> [RECORD EXCERPTS]
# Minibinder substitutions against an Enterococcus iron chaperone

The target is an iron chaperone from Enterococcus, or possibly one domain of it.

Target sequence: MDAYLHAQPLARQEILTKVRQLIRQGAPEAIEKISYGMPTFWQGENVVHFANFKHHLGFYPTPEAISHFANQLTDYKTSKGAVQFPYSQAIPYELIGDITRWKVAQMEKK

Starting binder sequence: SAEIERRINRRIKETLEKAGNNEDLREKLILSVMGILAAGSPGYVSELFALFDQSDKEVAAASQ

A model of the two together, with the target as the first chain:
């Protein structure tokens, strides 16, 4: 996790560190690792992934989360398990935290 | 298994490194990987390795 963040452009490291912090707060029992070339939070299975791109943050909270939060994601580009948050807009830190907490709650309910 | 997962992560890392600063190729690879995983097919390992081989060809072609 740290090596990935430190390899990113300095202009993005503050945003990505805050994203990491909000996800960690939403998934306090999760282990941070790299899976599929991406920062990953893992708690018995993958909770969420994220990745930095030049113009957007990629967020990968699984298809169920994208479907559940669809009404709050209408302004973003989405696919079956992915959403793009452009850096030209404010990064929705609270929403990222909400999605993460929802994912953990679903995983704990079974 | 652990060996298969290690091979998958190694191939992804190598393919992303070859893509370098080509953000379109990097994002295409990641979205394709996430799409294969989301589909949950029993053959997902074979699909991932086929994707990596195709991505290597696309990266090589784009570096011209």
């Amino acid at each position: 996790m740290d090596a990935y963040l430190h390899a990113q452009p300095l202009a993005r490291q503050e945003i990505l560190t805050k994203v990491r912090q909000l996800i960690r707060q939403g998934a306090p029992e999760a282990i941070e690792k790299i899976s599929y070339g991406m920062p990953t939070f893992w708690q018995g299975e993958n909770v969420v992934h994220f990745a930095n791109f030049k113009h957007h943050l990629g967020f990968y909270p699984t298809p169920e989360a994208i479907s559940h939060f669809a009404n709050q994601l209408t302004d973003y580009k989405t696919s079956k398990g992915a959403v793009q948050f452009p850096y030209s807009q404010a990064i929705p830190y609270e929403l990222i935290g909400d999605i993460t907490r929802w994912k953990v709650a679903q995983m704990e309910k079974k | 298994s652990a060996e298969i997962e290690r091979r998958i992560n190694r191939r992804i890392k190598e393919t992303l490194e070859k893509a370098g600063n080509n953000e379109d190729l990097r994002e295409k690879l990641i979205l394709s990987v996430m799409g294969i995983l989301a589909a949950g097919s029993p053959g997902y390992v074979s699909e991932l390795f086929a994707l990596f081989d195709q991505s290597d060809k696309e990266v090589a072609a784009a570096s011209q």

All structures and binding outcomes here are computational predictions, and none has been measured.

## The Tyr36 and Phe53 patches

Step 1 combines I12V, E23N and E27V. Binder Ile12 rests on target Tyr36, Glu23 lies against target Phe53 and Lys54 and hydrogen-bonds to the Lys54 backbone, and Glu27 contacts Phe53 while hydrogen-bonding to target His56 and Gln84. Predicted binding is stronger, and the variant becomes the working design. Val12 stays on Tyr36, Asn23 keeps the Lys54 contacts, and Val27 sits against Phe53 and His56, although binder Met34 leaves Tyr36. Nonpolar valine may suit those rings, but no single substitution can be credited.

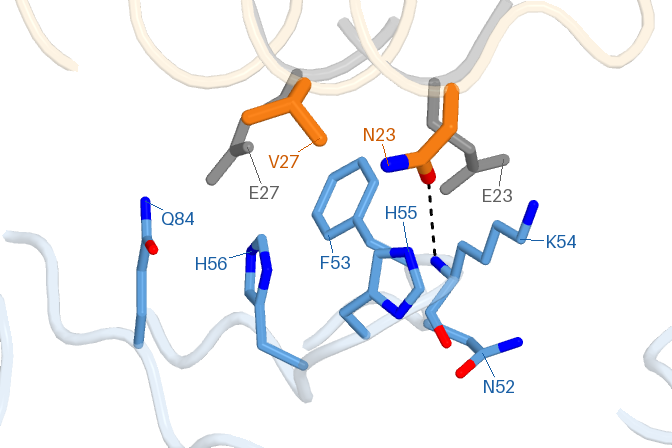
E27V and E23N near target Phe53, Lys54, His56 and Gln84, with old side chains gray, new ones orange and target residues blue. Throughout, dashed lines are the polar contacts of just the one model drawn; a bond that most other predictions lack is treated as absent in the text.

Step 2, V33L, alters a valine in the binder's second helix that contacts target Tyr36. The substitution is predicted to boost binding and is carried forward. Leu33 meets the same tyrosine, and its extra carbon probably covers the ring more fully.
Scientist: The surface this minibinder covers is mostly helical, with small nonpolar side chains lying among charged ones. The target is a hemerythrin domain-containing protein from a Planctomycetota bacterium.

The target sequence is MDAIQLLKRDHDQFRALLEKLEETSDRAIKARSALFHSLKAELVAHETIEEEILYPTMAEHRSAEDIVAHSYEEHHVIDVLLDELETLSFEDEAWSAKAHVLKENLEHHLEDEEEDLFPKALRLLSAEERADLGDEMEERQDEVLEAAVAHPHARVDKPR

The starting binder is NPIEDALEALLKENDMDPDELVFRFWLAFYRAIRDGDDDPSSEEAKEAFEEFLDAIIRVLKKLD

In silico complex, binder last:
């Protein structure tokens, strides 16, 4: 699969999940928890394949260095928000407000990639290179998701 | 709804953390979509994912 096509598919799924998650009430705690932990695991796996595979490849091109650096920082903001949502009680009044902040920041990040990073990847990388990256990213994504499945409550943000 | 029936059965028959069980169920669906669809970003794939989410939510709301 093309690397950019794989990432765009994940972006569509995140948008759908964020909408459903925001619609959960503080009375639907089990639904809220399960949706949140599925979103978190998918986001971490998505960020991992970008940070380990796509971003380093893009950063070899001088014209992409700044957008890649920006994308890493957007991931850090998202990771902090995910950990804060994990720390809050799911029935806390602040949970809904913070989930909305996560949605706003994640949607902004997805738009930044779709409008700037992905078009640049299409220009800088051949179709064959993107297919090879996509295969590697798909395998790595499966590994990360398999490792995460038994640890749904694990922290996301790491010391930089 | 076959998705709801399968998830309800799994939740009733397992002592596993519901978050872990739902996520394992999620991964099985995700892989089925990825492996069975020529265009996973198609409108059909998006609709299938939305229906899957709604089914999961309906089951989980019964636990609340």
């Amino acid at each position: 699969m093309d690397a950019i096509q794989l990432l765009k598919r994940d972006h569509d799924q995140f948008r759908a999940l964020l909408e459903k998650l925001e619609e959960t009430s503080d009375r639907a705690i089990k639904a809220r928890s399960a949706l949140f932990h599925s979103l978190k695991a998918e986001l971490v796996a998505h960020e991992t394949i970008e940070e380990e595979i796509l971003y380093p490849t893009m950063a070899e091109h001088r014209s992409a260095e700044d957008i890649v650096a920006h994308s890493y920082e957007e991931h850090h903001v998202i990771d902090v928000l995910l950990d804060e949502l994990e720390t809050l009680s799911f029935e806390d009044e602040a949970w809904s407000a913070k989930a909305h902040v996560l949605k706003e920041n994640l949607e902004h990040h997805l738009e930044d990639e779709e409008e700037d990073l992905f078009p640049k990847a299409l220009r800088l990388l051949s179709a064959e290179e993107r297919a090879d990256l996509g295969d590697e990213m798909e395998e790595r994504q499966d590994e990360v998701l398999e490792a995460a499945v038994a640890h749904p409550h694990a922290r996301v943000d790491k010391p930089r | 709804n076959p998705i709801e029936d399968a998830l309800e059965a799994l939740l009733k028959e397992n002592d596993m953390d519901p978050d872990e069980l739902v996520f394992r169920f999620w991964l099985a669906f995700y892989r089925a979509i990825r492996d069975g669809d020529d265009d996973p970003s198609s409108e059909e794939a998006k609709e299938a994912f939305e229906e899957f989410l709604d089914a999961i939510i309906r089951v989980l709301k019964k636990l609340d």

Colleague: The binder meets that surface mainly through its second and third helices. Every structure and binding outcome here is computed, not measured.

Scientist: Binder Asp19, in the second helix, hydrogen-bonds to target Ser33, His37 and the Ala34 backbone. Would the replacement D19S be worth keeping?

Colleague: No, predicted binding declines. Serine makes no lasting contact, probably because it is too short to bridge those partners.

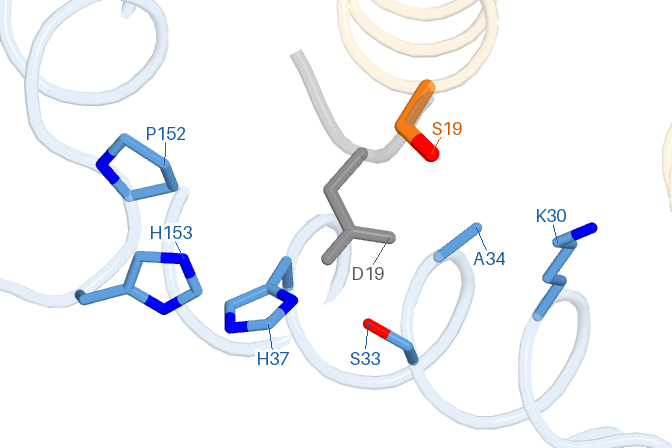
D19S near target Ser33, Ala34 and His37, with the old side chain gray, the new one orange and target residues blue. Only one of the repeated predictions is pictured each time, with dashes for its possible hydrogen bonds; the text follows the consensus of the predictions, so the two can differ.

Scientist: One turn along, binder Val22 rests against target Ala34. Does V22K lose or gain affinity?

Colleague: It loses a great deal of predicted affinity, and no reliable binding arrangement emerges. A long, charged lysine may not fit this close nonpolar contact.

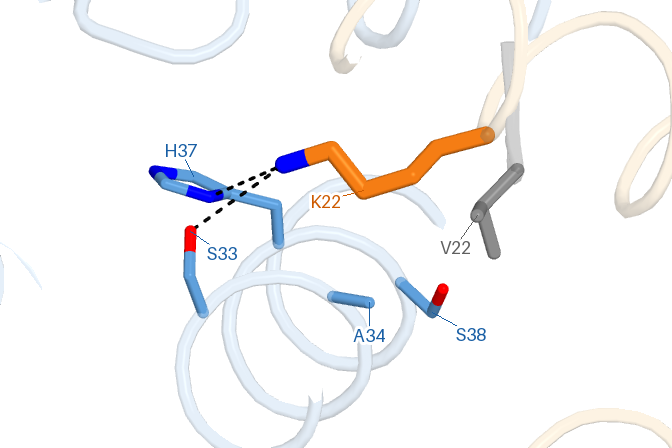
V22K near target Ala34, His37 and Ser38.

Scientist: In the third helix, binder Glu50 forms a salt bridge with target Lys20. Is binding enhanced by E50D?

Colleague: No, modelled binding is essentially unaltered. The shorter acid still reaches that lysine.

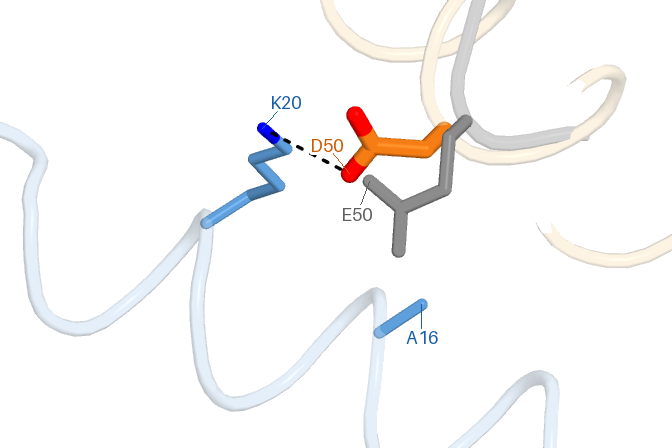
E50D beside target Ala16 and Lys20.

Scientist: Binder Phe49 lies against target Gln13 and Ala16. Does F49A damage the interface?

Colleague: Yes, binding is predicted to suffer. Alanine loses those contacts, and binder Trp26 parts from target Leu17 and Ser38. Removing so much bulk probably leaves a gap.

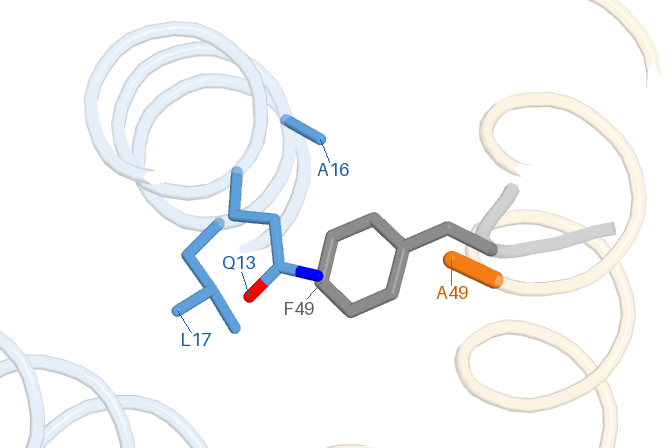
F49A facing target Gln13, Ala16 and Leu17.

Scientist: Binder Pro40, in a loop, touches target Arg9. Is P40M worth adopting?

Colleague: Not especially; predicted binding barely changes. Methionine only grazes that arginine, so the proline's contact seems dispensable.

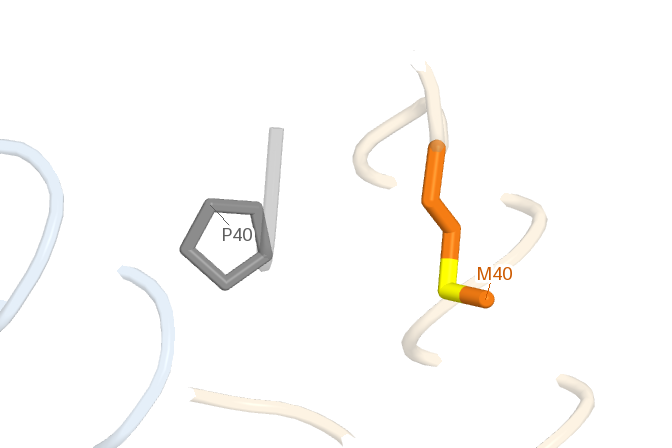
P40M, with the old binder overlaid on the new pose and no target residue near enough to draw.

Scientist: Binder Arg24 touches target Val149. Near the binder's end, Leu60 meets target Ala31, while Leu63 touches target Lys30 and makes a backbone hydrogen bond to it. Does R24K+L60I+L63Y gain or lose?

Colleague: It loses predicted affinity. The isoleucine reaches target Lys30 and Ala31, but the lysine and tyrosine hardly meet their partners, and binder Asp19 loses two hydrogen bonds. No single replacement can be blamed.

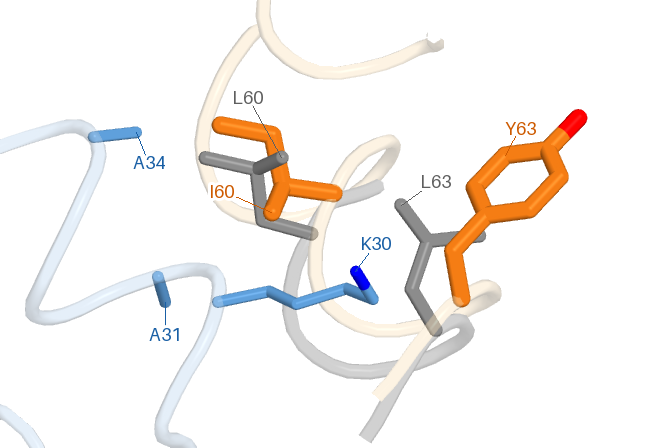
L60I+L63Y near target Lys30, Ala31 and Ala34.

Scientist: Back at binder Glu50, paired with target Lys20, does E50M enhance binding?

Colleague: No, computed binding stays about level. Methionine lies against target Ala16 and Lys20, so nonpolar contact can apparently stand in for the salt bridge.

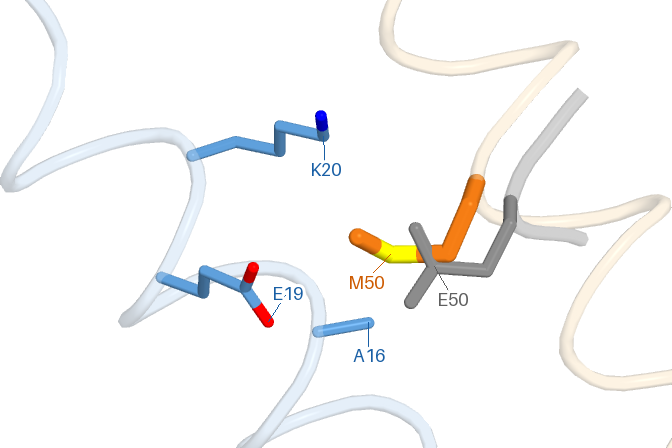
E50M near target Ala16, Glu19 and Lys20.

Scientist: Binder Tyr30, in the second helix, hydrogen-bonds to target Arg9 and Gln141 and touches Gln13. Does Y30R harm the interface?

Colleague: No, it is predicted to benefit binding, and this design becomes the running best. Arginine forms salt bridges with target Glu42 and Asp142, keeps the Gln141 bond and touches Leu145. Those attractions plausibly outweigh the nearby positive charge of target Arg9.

> [TASK BRIEF]
Write back the stretch of lines above that begins with the line holding "D19S near target" and ends with the line holding "Scientist: Back at", both included, exactly as written. Pictures stay out.

> [SOLUTION TO THIS TASK]
D19S near target Ser33, Ala34 and His37, with the old side chain gray, the new one orange and target residues blue. Only one of the repeated predictions is pictured each time, with dashes for its possible hydrogen bonds; the text follows the consensus of the predictions, so the two can differ.

Scientist: One turn along, binder Val22 rests against target Ala34. Does V22K lose or gain affinity?

Colleague: It loses a great deal of predicted affinity, and no reliable binding arrangement emerges. A long, charged lysine may not fit this close nonpolar contact.

V22K near target Ala34, His37 and Ser38.

Scientist: In the third helix, binder Glu50 forms a salt bridge with target Lys20. Is binding enhanced by E50D?

Colleague: No, modelled binding is essentially unaltered. The shorter acid still reaches that lysine.

E50D beside target Ala16 and Lys20.

Scientist: Binder Phe49 lies against target Gln13 and Ala16. Does F49A damage the interface?

Colleague: Yes, binding is predicted to suffer. Alanine loses those contacts, and binder Trp26 parts from target Leu17 and Ser38. Removing so much bulk probably leaves a gap.

F49A facing target Gln13, Ala16 and Leu17.

Scientist: Binder Pro40, in a loop, touches target Arg9. Is P40M worth adopting?

Colleague: Not especially; predicted binding barely changes. Methionine only grazes that arginine, so the proline's contact seems dispensable.

P40M, with the old binder overlaid on the new pose and no target residue near enough to draw.

Scientist: Binder Arg24 touches target Val149. Near the binder's end, Leu60 meets target Ala31, while Leu63 touches target Lys30 and makes a backbone hydrogen bond to it. Does R24K+L60I+L63Y gain or lose?

Colleague: It loses predicted affinity. The isoleucine reaches target Lys30 and Ala31, but the lysine and tyrosine hardly meet their partners, and binder Asp19 loses two hydrogen bonds. No single replacement can be blamed.

L60I+L63Y near target Lys30, Ala31 and Ala34.

Scientist: Back at binder Glu50, paired with target Lys20, does E50M enhance binding?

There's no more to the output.